Signs and markings designed for traffic control can make conditions less safe for pedestrians and other road users.

2 minute read

January 20, 2023, 7:00 AM PST

By Diana Ionescu @aworkoffiction


Blurred view from ground level of yellow center lines on asphalt street

Honey and Iron Studios / Asphalt road

Writing in Streetsblog, Kea Wilson explains how the regulations codified in the Manual on Uniform Traffic Control Devices (MUTCD) can make roads less safe.

“Since the very first center line appeared on a Michigan road in 1911, many have questioned whether the design norms that govern the U.S. transportation network really make roads ‘safe,’ or simply less dangerous than the anarchic days of early motordom — though they're still nowhere near as safe as the days before the car dominated American roads at all.”

As transportation engineer Ian Lockwood explains, “The [signs, signals and markings in the] MUTCD aren't there to make our streets safer … They’re there to make them faster.” Signs and markings are designed to speed up traffic, and are less necessary at slower speeds. Cities that have experimented with removing signage and markings have seen positive results. “In 2016, transportation engineers in London found that when they removed center lines from several 30 mile-per-hour roads, traffic speeds and potential crash severity plummeted — perhaps validating Lockwood's hypothesis that the yellow line deserves some of the blame for traffic violence on U.S. roads, too.”

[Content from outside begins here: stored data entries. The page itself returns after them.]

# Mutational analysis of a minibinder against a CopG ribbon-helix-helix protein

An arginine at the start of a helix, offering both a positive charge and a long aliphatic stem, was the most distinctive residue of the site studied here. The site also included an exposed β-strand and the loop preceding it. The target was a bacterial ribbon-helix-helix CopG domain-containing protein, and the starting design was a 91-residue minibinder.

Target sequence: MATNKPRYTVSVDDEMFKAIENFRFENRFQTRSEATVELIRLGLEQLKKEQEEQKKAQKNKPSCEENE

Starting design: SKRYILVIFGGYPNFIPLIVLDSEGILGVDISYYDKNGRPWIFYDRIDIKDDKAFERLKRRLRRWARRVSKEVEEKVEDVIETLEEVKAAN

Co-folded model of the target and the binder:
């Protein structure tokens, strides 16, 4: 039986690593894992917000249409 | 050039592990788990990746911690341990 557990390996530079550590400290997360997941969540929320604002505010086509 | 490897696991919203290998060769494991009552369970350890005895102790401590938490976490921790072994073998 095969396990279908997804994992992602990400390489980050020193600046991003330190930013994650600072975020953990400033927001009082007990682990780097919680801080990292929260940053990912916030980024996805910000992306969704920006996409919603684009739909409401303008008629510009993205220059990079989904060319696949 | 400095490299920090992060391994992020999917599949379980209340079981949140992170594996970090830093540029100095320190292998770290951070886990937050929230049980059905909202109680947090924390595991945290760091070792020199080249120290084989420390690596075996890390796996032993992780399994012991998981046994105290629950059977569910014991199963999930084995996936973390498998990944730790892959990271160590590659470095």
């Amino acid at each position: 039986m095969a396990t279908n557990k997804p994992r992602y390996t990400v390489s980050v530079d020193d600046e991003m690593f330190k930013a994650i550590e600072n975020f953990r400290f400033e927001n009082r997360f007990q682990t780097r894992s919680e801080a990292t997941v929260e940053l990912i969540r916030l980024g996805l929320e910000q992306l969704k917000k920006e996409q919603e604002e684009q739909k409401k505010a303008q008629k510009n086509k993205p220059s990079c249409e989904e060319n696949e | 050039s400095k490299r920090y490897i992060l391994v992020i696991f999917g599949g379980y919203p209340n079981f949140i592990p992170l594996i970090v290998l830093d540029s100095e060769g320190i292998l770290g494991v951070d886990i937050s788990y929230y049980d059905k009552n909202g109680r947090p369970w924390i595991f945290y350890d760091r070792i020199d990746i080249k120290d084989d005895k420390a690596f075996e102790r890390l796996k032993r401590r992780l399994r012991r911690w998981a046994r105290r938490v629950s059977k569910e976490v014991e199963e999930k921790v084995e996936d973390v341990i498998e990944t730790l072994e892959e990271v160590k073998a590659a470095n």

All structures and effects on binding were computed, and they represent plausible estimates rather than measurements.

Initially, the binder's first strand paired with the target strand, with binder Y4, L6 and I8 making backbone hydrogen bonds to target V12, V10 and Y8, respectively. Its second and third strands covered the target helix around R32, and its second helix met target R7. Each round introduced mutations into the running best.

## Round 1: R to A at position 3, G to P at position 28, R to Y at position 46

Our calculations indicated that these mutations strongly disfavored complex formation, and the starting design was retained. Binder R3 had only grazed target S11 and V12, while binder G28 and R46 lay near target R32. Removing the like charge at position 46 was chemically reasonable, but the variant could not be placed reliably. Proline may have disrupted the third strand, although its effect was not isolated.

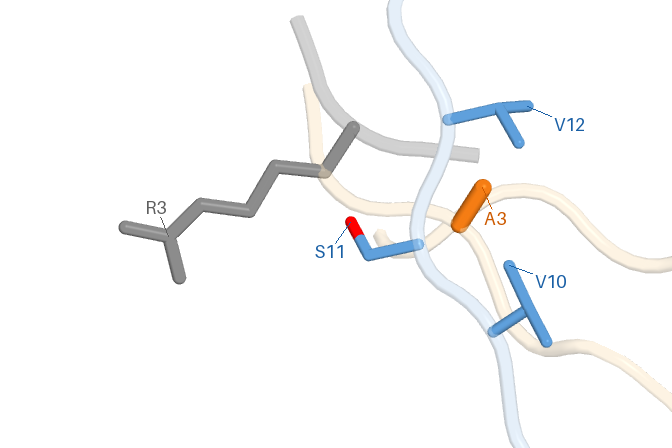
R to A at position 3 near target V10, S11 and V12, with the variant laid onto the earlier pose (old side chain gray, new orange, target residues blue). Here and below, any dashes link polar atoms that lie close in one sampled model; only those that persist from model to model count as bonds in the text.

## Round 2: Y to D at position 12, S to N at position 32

The concept known as Shared Space was pioneered by Dutch traffic engineer Hans Monderman, “who famously — if counter-intuitively — advised communities throughout Europe and Australia facing safety challenges to remove streetlights, lane markers, and even crosswalks, rather than following conventional wisdom that would have them install even more of them.” Lockwood adds that a misplaced faith in technology can cause people to behave less cautiously. “The lower tech we go, the more we have to drive responsibly.”

Despite proven increases in actual safety, pedestrians can perceive Shared Space interventions as making streets less safe. Removing physical curbs can also impede mobility for people with visual impairments who use curbs to identify where the sidewalk ends, for example. 

But the ideology behind Shared Space—the belief that roads should be safe for all people—can be a useful approach for shifting focus away from trying to influence driver behavior with signage and designing safer roadways in the first place.